A sharp rise in inflation expectations and an improved economic outlook assisted other commodity-related and emerging market currencies to hold their ground against the US greenback.

However, investors and traders are now closely tracking comments from the US Federal Reserve. Rumours that US Fed will start to taper its massive bond buying program and rising inflation numbers are restricting traders from taking big bets on gold. Meanwhile, the recent US report showed a shortfall in growth in employment creation, dispelling expectations for an early monetary tightening.

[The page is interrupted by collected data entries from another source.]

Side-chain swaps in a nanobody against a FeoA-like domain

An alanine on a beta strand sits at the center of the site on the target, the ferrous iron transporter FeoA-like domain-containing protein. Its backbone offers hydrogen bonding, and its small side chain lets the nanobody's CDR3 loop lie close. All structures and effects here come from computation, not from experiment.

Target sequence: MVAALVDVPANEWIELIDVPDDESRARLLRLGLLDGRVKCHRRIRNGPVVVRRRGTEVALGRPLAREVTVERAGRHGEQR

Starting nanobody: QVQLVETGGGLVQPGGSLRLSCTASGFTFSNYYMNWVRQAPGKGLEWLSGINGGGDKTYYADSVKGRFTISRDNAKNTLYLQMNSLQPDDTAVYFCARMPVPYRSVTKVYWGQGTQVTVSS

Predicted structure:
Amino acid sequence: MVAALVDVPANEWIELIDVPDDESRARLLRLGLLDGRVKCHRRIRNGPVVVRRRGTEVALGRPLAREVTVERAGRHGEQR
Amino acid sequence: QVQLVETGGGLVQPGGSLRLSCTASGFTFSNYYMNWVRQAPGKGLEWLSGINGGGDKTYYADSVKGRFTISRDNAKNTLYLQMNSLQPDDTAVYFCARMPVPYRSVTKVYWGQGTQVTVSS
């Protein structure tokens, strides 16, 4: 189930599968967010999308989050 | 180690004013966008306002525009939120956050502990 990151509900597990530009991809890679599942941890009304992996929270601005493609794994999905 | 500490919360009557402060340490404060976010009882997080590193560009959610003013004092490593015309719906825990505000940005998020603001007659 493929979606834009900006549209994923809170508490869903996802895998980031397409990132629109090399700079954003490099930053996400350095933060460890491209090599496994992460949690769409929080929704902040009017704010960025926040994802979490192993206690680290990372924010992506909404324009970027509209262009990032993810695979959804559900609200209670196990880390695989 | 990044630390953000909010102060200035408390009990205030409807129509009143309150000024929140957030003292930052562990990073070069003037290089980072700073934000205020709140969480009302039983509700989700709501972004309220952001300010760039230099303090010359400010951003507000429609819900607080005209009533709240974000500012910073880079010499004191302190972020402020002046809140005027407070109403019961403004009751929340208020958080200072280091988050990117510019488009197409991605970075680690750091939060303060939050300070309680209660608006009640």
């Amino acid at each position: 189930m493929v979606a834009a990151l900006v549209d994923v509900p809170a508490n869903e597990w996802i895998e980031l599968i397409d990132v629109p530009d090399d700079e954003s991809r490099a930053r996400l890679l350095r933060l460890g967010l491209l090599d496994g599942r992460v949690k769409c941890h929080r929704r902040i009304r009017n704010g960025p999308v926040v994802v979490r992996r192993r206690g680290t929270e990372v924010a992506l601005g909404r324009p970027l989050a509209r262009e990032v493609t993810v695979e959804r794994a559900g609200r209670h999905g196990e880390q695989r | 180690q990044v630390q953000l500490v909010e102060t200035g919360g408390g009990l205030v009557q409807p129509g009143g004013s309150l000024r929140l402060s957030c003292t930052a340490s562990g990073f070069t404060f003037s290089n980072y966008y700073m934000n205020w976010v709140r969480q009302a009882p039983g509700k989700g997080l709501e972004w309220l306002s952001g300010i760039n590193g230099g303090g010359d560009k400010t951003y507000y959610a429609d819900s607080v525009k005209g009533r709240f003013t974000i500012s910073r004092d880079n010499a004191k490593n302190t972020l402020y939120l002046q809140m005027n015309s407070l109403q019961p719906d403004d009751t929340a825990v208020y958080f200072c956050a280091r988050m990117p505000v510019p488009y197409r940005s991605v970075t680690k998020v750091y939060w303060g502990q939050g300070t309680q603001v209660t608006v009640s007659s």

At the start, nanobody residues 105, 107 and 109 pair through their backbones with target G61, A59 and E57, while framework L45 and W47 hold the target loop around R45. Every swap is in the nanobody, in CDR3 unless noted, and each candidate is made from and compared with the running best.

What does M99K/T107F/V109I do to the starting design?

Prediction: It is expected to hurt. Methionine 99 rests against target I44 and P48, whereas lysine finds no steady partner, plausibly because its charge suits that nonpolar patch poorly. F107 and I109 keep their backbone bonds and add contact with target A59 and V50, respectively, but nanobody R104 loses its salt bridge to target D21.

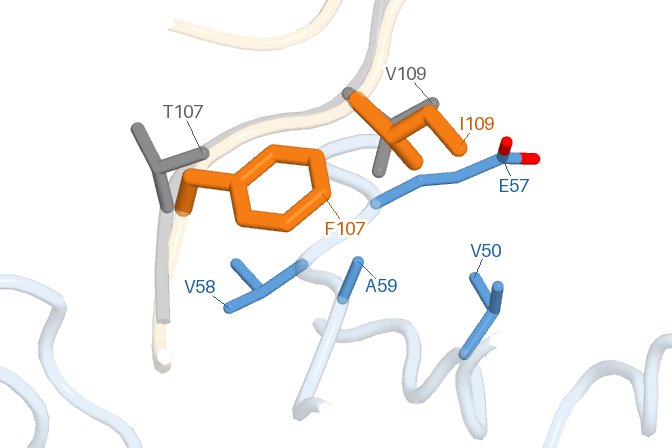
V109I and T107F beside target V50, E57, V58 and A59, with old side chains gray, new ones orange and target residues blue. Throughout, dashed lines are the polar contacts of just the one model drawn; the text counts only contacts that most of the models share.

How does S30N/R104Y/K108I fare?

The US job growth is on the weaker side, indicating that the economy is still under recovery phase. As per the May labour data, monthly job numbers increased at a slower pace just adding 5,59,000 jobs. The supply constraints, rising inflation and labour shortages continue to hit the US job market. Many workers continue to remain at home due to government subsidies which discouraged them to find a job, which also weighed on the sentiment. At the same time, US consumer prices rose significantly in May. It posted a biggest annual increase in nearly 13 years as reopening of economy boosted demand for travel-related services.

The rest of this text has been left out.